→ **EXERCISE OBJECTIVE**
Working from the records below, repeat exactly the lines starting at the line that contains "H:V55→L beside S35, V36" and ending at the line that contains "Q: H:K31 in", inclusive.

[Records from a collection]
■ ■ ■ ■ ■ ■ ■

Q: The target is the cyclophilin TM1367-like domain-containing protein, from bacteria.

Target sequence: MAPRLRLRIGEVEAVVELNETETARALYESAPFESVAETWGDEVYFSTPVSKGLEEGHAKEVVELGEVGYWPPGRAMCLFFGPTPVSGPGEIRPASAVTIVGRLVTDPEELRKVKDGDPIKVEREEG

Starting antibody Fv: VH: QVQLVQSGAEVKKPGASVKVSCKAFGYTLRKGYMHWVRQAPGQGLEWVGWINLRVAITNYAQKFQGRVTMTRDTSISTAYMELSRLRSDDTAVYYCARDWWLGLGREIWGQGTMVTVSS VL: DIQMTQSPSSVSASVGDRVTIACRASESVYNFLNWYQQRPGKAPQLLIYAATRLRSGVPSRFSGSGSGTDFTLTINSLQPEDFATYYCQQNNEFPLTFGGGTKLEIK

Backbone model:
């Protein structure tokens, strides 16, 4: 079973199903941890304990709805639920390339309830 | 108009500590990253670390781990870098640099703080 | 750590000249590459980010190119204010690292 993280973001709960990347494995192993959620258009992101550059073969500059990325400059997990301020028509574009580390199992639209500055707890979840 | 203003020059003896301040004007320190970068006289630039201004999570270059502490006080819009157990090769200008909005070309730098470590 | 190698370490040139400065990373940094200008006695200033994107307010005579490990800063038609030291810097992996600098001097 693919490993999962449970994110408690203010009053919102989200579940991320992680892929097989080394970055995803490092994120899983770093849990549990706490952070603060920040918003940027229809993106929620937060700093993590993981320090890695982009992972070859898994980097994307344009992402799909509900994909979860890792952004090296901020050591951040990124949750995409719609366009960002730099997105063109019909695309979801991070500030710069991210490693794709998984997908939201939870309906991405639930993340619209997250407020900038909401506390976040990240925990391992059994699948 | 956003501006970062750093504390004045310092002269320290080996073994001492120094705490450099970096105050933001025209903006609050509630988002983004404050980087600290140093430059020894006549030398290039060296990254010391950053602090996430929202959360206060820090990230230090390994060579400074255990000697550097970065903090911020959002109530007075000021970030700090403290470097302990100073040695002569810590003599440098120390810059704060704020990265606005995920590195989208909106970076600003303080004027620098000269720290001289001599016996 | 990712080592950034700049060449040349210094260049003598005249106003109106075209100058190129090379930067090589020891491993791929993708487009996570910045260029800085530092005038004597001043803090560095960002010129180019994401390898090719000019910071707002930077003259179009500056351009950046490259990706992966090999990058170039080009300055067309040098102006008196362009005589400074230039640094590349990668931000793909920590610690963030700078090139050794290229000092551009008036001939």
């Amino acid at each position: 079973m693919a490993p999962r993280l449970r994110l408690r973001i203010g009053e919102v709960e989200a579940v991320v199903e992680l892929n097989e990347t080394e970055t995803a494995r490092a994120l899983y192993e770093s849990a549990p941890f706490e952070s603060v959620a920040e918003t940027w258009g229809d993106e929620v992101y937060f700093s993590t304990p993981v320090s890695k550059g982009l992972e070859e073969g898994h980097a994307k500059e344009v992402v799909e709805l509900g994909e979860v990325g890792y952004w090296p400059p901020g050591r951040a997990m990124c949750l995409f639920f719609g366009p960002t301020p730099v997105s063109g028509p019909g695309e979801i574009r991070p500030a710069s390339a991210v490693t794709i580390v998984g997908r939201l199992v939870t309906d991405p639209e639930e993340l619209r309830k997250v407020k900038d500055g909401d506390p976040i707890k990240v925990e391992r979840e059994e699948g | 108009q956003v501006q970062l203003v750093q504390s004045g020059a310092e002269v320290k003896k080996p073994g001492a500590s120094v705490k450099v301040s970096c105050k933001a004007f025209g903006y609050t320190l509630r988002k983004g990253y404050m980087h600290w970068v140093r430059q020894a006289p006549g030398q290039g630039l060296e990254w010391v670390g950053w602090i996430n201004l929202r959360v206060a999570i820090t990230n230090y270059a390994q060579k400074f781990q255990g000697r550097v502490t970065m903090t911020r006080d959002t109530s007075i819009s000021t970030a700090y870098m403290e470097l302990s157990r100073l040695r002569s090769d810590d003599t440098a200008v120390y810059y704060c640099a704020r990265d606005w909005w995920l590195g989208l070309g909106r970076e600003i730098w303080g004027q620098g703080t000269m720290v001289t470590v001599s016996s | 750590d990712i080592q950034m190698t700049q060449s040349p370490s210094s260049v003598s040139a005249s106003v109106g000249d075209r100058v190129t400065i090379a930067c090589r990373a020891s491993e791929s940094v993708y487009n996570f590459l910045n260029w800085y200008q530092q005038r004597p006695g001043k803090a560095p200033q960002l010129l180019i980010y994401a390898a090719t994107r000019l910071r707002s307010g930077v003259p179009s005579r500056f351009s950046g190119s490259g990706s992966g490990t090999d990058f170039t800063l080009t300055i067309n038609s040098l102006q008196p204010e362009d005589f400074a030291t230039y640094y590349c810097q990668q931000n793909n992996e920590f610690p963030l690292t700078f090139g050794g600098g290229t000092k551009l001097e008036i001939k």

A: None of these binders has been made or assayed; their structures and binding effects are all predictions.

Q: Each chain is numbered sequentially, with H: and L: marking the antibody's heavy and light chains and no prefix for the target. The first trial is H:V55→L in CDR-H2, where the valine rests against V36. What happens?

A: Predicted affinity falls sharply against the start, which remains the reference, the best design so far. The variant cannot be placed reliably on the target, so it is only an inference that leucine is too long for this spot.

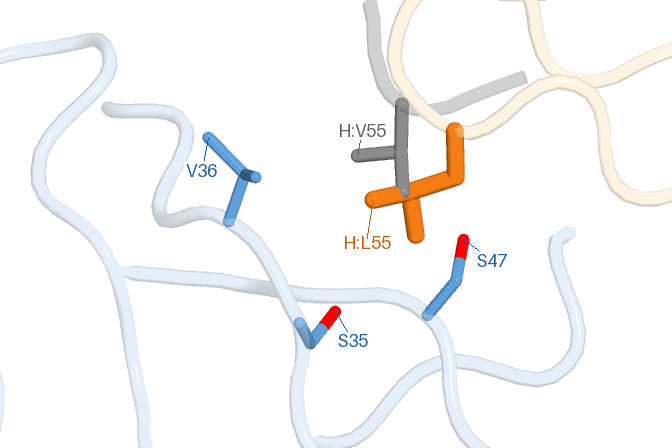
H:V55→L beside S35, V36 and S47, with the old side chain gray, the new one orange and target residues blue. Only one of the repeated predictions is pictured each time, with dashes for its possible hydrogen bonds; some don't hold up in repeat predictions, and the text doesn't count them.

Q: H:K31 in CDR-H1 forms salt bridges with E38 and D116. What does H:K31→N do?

■ ■ ■ ■ ■ ■ ■

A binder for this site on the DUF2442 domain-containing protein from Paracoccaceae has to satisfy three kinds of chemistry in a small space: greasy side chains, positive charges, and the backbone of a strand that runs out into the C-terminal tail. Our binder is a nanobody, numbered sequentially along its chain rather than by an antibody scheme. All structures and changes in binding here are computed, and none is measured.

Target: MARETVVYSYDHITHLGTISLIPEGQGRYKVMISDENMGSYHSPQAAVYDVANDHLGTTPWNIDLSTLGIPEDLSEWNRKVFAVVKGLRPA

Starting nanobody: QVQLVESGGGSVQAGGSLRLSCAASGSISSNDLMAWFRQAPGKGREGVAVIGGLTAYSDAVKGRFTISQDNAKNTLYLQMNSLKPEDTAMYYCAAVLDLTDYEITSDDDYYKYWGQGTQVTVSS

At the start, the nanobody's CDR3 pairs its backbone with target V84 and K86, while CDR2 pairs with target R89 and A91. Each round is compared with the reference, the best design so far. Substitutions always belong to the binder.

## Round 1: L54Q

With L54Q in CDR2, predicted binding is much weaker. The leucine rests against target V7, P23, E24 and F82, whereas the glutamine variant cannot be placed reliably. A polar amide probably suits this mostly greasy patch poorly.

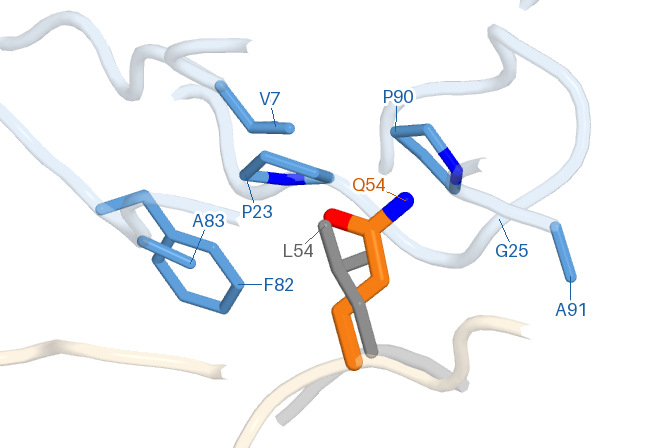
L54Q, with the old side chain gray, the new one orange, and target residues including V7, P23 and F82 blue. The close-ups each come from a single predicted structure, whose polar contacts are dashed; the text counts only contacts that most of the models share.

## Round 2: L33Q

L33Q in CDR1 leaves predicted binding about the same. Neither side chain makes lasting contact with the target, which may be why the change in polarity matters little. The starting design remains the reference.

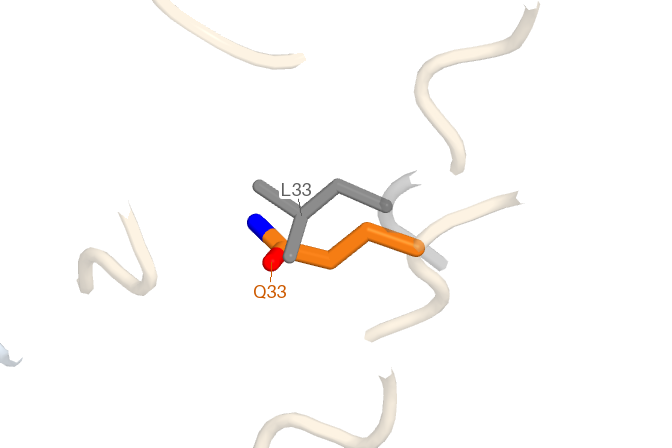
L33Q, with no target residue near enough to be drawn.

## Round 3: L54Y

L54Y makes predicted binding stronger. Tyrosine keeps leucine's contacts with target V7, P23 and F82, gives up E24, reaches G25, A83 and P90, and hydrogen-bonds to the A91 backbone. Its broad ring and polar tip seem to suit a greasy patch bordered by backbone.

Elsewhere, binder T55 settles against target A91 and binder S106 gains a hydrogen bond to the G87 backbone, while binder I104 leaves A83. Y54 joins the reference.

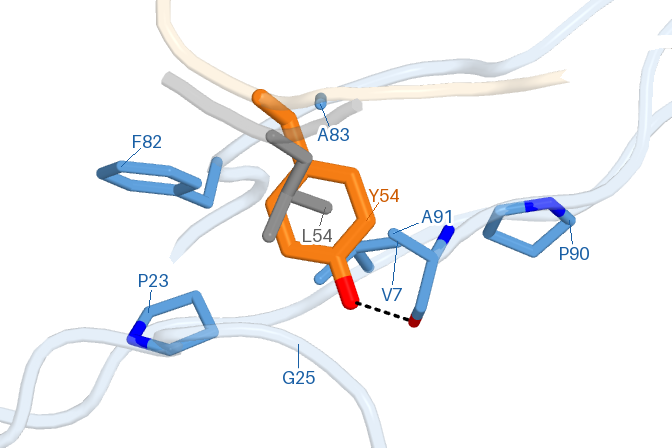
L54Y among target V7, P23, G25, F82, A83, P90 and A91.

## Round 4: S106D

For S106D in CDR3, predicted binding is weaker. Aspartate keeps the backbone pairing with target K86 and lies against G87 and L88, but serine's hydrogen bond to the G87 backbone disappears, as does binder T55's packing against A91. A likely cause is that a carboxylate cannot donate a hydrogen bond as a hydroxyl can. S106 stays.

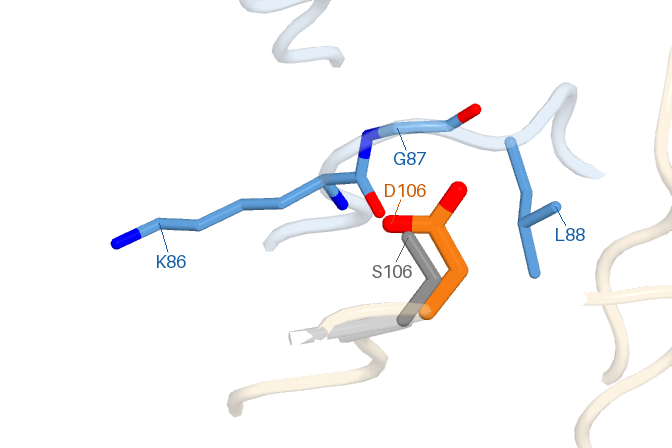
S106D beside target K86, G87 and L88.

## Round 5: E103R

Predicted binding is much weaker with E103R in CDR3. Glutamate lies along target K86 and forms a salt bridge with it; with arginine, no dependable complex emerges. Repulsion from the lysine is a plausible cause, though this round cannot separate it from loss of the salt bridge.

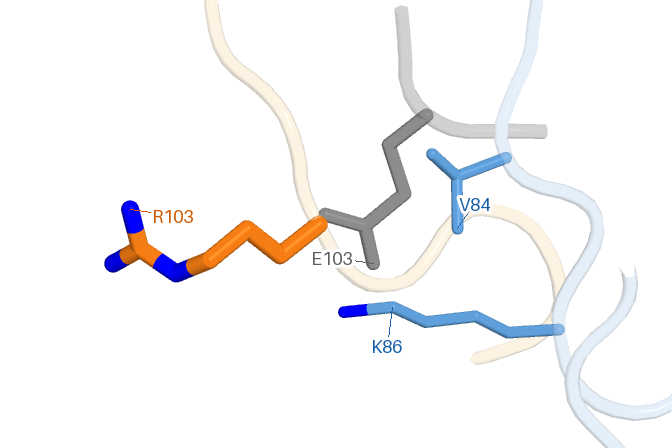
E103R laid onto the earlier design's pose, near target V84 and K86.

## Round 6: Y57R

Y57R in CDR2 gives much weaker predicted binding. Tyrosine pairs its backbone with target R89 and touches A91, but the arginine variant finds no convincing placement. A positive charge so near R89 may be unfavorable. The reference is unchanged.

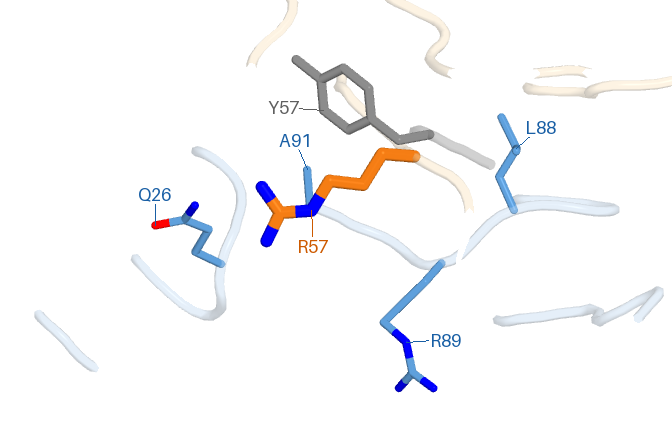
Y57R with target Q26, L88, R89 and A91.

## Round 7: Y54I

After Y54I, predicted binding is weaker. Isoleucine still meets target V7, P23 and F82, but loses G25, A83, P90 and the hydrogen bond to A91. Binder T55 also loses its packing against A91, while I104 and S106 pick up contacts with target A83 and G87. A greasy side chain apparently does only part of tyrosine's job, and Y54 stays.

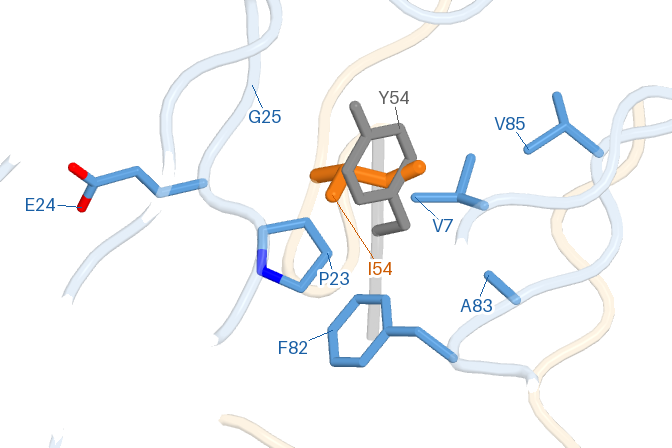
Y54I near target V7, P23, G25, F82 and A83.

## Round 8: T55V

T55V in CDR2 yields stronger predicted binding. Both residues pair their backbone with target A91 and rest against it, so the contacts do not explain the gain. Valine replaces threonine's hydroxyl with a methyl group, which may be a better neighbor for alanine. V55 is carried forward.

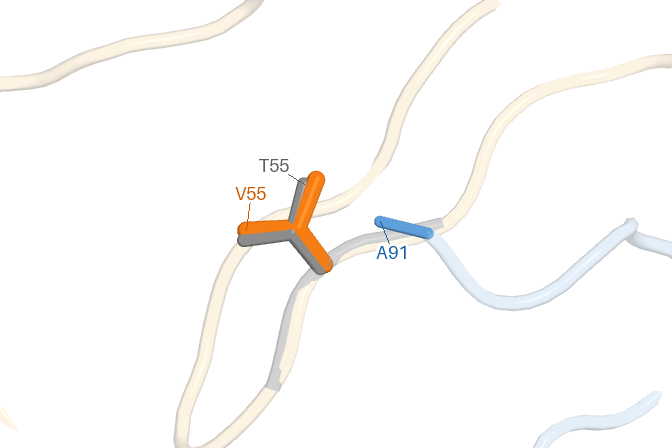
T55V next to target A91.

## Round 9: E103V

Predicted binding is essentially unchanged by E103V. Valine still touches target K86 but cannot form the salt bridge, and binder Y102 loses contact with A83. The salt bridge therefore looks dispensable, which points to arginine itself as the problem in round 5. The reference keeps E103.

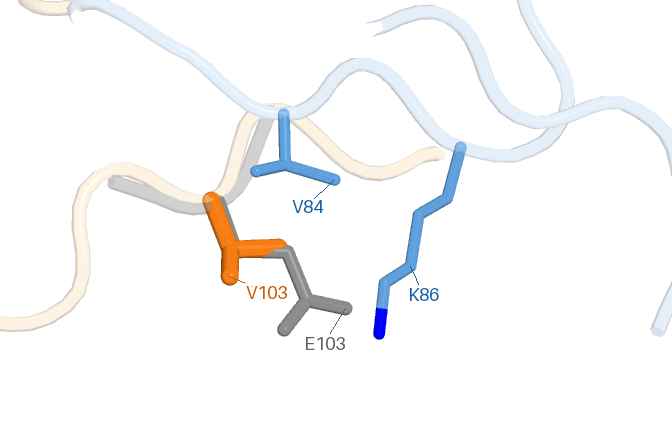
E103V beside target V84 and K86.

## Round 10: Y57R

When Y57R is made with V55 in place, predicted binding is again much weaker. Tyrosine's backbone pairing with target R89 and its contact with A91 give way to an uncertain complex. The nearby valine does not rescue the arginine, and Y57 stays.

■ ■ ■ ■ ■ ■ ■

→ **REPLY**
H:V55→L beside S35, V36 and S47, with the old side chain gray, the new one orange and target residues blue. Only one of the repeated predictions is pictured each time, with dashes for its possible hydrogen bonds; some don't hold up in repeat predictions, and the text doesn't count them.

Q: H:K31 in CDR-H1 forms salt bridges with E38 and D116. What does H:K31→N do?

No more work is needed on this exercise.